*TASK DETAILS*.
Beneath this line sits some data. Return only its lines from the one holding "Designer: It is" through the one holding "Interviewer: What about", inclusive, exactly, with the images removed.

*PROVIDED MATERIAL*.
══════
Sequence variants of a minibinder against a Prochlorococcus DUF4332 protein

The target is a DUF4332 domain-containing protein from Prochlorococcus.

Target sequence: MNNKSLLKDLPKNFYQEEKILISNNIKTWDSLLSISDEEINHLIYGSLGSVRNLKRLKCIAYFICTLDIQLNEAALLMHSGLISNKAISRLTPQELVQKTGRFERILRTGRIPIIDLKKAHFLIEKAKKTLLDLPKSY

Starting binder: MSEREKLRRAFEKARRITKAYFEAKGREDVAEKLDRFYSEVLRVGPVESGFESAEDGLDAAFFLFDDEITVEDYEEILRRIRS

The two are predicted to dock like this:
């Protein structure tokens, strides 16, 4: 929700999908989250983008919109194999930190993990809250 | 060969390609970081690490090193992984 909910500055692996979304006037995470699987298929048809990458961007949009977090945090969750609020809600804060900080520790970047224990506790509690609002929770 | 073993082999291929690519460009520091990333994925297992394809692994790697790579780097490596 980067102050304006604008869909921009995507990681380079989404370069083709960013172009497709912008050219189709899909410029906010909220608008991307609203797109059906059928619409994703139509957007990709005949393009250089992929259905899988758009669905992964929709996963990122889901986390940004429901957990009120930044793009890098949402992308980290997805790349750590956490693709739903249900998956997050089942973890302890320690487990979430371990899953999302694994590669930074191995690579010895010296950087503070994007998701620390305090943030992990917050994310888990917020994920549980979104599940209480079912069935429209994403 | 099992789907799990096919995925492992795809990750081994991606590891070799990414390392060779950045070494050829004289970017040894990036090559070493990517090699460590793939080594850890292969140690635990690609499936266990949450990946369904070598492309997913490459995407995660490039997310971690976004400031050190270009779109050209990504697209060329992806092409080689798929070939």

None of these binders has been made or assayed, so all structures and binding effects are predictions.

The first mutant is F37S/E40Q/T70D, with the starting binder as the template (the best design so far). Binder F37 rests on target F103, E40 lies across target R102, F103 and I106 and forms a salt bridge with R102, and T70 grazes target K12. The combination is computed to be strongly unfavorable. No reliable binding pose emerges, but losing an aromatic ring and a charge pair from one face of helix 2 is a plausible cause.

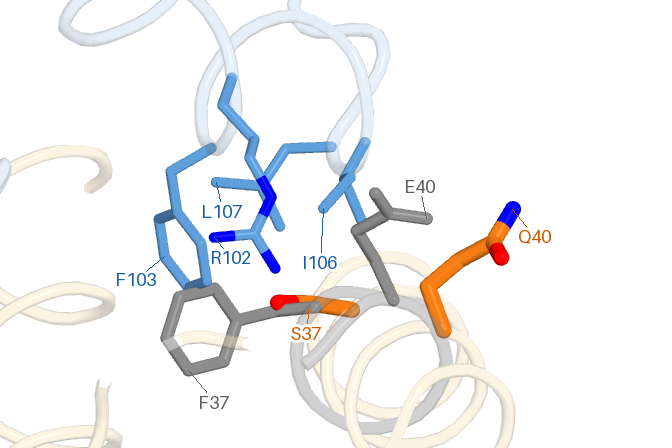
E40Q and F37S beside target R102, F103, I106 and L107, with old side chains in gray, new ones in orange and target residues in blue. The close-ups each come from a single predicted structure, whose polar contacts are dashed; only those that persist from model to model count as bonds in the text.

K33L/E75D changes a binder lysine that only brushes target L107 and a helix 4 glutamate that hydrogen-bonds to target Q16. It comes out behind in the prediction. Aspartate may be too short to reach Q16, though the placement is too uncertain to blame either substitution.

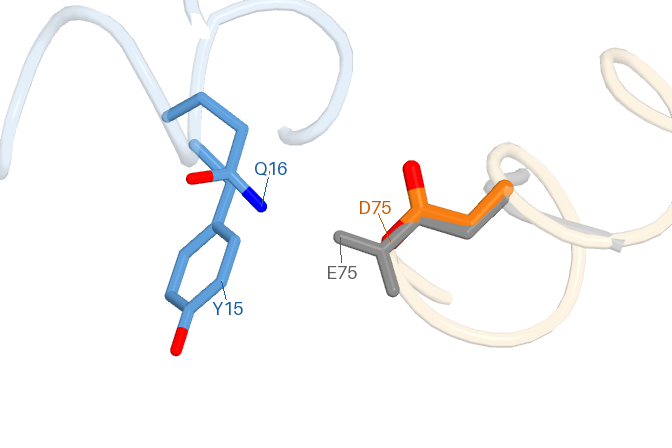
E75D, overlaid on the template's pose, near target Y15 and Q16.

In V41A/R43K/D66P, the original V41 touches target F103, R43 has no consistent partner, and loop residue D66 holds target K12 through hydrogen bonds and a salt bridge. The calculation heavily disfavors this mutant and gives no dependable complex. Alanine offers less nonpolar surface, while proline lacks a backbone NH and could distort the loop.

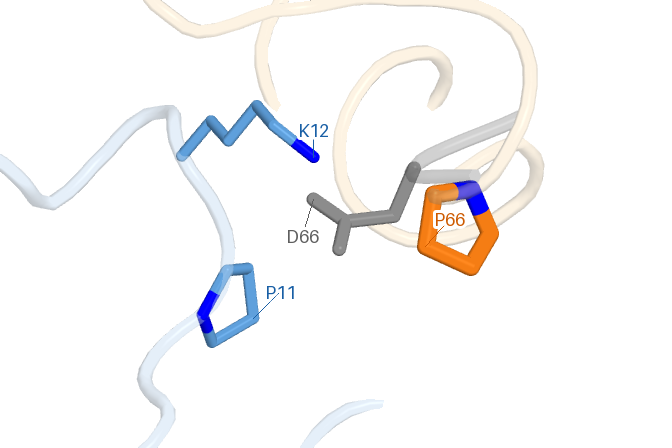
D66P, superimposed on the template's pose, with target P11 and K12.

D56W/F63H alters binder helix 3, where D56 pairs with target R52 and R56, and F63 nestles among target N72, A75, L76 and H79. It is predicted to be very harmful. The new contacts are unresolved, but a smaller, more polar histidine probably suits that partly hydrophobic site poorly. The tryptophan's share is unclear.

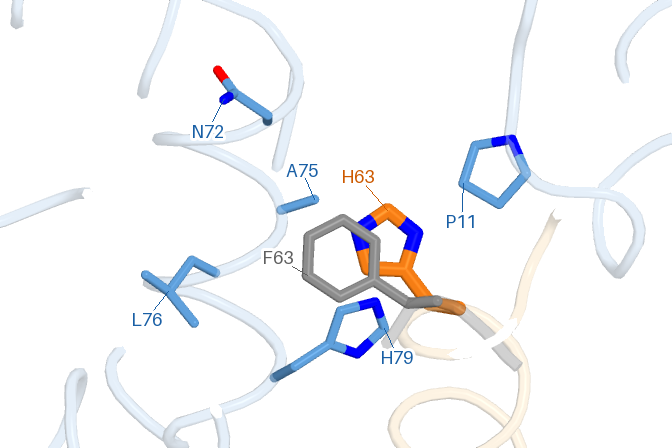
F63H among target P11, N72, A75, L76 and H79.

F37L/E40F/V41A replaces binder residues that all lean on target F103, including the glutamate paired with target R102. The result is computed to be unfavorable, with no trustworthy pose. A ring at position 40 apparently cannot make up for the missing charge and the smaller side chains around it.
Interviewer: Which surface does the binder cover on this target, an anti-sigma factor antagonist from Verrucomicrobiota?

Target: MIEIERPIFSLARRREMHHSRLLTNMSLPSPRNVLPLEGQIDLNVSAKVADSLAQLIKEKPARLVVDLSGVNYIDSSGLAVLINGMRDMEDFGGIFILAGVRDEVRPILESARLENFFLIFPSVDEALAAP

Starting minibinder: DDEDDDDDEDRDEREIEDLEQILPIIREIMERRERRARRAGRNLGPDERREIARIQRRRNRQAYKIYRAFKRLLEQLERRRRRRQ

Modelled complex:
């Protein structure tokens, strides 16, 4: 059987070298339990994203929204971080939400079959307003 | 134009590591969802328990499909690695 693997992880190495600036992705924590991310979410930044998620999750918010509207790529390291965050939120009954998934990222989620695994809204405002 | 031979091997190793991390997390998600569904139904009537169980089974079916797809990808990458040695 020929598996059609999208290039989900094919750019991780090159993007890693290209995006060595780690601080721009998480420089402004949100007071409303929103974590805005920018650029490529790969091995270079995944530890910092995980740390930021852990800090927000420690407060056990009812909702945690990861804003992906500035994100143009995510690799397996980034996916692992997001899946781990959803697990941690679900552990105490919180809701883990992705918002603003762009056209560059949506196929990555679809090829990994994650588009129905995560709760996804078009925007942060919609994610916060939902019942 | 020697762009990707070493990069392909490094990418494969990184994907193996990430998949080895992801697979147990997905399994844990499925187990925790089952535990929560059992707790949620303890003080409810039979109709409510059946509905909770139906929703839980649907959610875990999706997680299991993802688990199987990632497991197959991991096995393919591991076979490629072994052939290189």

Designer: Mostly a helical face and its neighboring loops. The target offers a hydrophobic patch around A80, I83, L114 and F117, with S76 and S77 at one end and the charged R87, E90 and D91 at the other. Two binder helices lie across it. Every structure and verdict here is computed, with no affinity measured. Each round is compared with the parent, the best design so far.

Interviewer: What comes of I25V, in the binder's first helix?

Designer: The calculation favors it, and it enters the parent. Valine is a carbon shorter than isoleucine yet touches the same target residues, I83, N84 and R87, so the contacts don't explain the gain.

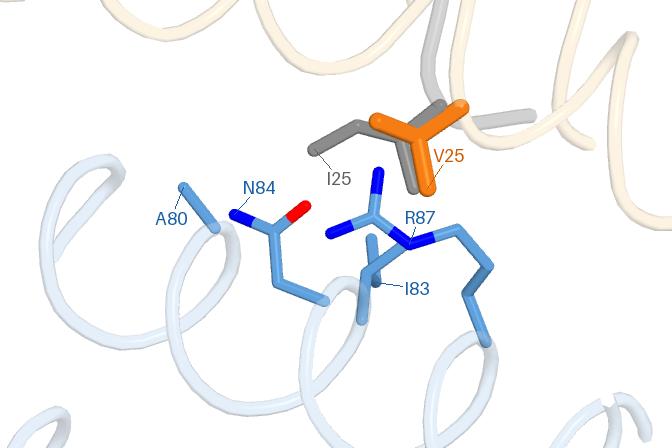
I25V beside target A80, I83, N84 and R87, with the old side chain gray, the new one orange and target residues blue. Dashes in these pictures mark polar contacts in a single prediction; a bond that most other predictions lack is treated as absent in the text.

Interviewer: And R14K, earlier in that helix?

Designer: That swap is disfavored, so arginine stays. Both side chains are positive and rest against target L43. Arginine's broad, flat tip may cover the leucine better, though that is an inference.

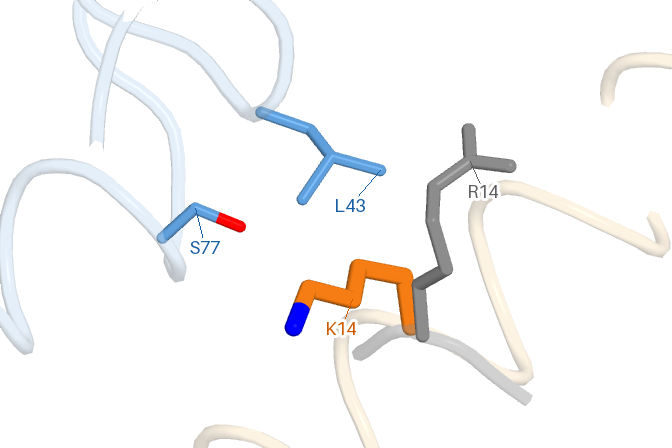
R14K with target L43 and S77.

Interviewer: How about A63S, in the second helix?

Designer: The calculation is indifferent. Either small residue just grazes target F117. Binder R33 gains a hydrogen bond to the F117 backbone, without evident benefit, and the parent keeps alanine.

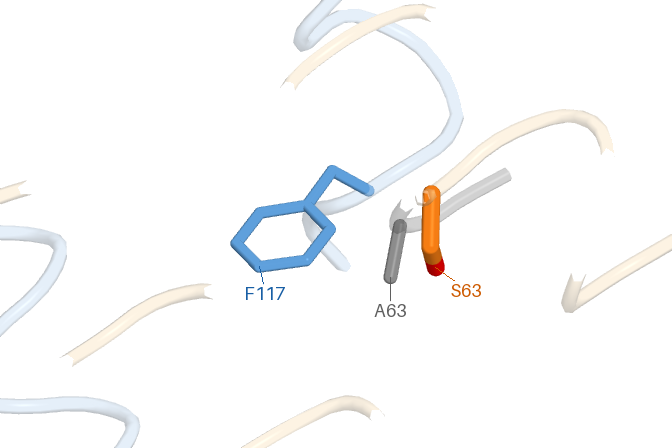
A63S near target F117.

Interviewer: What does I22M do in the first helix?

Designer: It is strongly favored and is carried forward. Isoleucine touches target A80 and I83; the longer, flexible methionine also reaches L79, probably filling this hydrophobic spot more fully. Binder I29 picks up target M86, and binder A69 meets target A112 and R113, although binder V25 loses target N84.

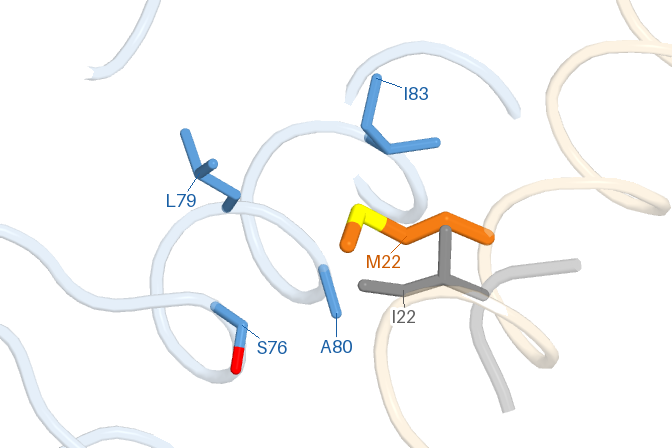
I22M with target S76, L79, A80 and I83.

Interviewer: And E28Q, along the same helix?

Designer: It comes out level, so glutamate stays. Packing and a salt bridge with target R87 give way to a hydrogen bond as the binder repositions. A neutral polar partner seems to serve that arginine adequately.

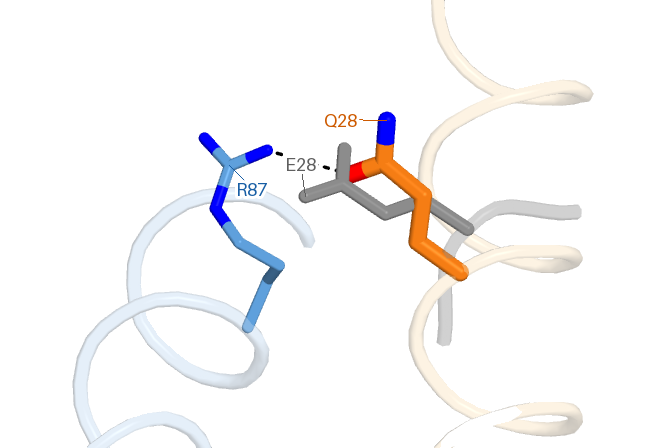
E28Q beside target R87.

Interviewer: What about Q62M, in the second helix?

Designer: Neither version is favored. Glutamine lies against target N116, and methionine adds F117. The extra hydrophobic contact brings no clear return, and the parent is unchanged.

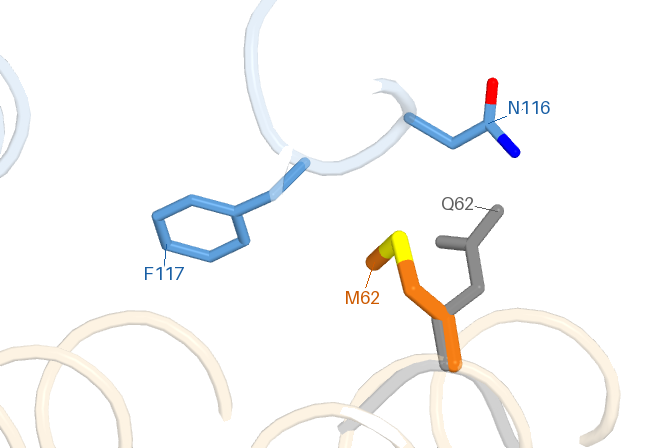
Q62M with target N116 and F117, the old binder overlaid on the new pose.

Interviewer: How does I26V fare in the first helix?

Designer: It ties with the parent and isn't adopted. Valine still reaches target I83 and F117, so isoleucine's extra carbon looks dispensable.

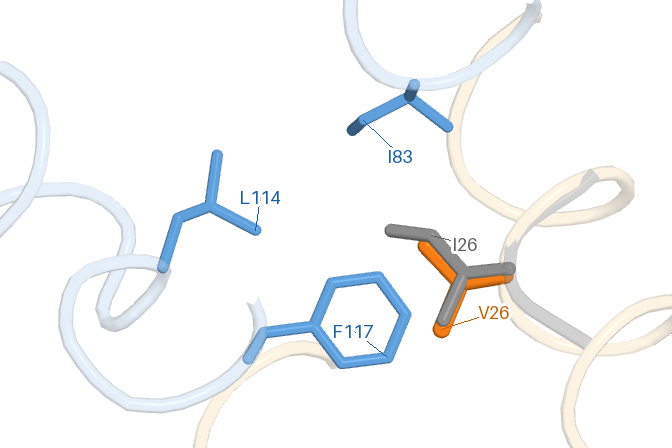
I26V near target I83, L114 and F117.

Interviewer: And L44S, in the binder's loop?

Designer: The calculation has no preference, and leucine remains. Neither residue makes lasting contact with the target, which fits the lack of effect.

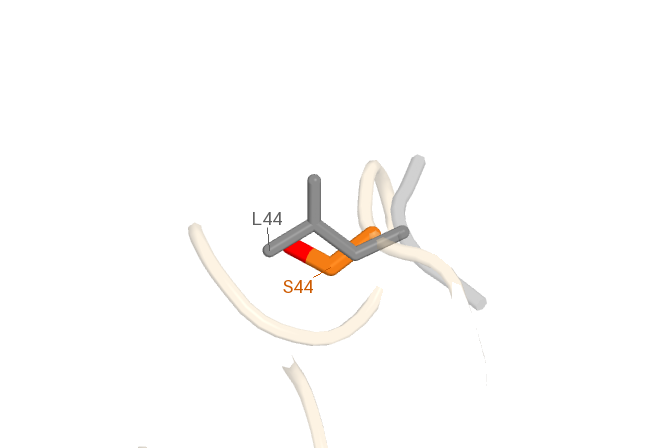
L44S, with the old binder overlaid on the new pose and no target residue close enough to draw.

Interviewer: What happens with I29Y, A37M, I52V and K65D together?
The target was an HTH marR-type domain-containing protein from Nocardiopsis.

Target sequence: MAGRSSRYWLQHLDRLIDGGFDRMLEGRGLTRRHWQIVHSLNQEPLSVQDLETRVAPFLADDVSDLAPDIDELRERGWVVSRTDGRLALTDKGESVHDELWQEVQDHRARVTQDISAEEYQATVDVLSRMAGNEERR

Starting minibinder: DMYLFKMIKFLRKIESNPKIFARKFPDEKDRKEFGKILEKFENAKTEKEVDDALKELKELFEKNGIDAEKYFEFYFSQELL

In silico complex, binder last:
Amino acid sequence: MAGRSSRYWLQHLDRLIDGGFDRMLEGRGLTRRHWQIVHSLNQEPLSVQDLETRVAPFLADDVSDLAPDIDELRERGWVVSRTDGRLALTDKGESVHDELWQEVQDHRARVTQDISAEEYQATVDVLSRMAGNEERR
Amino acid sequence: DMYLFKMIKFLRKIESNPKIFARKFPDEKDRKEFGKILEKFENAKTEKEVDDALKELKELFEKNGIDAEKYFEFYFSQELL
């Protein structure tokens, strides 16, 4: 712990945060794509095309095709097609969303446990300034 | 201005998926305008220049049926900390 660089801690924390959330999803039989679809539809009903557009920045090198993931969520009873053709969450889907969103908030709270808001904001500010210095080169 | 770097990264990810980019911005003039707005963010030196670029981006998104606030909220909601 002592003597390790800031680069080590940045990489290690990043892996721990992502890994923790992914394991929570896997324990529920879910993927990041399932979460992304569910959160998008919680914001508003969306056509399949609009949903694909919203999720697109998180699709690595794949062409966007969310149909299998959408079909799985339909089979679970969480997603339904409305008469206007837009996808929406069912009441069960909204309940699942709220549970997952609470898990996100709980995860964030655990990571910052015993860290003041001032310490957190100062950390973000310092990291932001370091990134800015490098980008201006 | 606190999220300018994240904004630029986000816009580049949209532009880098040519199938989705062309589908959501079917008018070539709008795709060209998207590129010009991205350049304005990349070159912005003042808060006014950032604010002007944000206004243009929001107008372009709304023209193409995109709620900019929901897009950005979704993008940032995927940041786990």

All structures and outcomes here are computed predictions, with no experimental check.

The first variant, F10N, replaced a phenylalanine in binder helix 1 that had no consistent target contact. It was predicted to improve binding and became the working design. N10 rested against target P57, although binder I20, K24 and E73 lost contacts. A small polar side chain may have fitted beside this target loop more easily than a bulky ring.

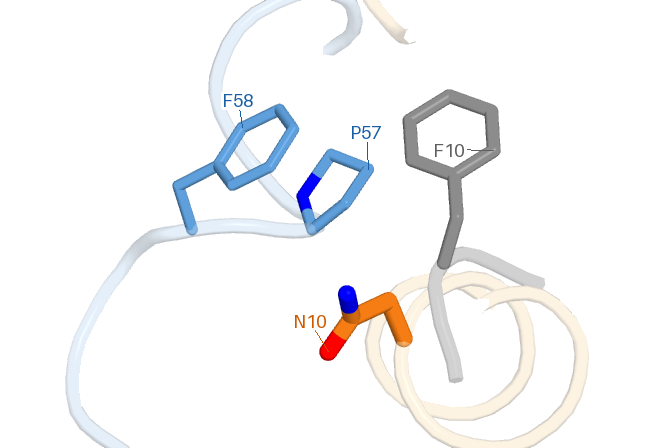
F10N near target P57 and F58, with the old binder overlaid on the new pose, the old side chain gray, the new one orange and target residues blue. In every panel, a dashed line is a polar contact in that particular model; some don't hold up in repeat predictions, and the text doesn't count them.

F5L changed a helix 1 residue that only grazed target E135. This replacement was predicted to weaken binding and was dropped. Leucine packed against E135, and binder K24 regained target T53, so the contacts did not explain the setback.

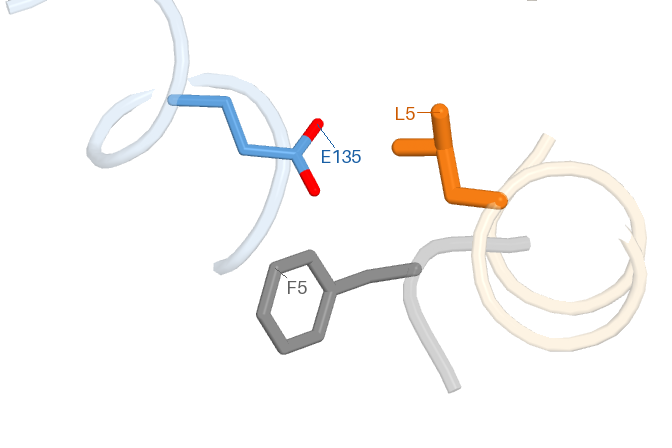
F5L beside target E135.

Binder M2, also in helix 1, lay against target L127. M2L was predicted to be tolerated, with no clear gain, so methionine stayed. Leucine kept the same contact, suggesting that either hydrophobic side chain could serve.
══════
*OUTPUT FOR THIS EXERCISE*.
Designer: It is strongly favored and is carried forward. Isoleucine touches target A80 and I83; the longer, flexible methionine also reaches L79, probably filling this hydrophobic spot more fully. Binder I29 picks up target M86, and binder A69 meets target A112 and R113, although binder V25 loses target N84.

I22M with target S76, L79, A80 and I83.

Interviewer: And E28Q, along the same helix?

Designer: It comes out level, so glutamate stays. Packing and a salt bridge with target R87 give way to a hydrogen bond as the binder repositions. A neutral polar partner seems to serve that arginine adequately.

E28Q beside target R87.

Interviewer: What about Q62M, in the second helix?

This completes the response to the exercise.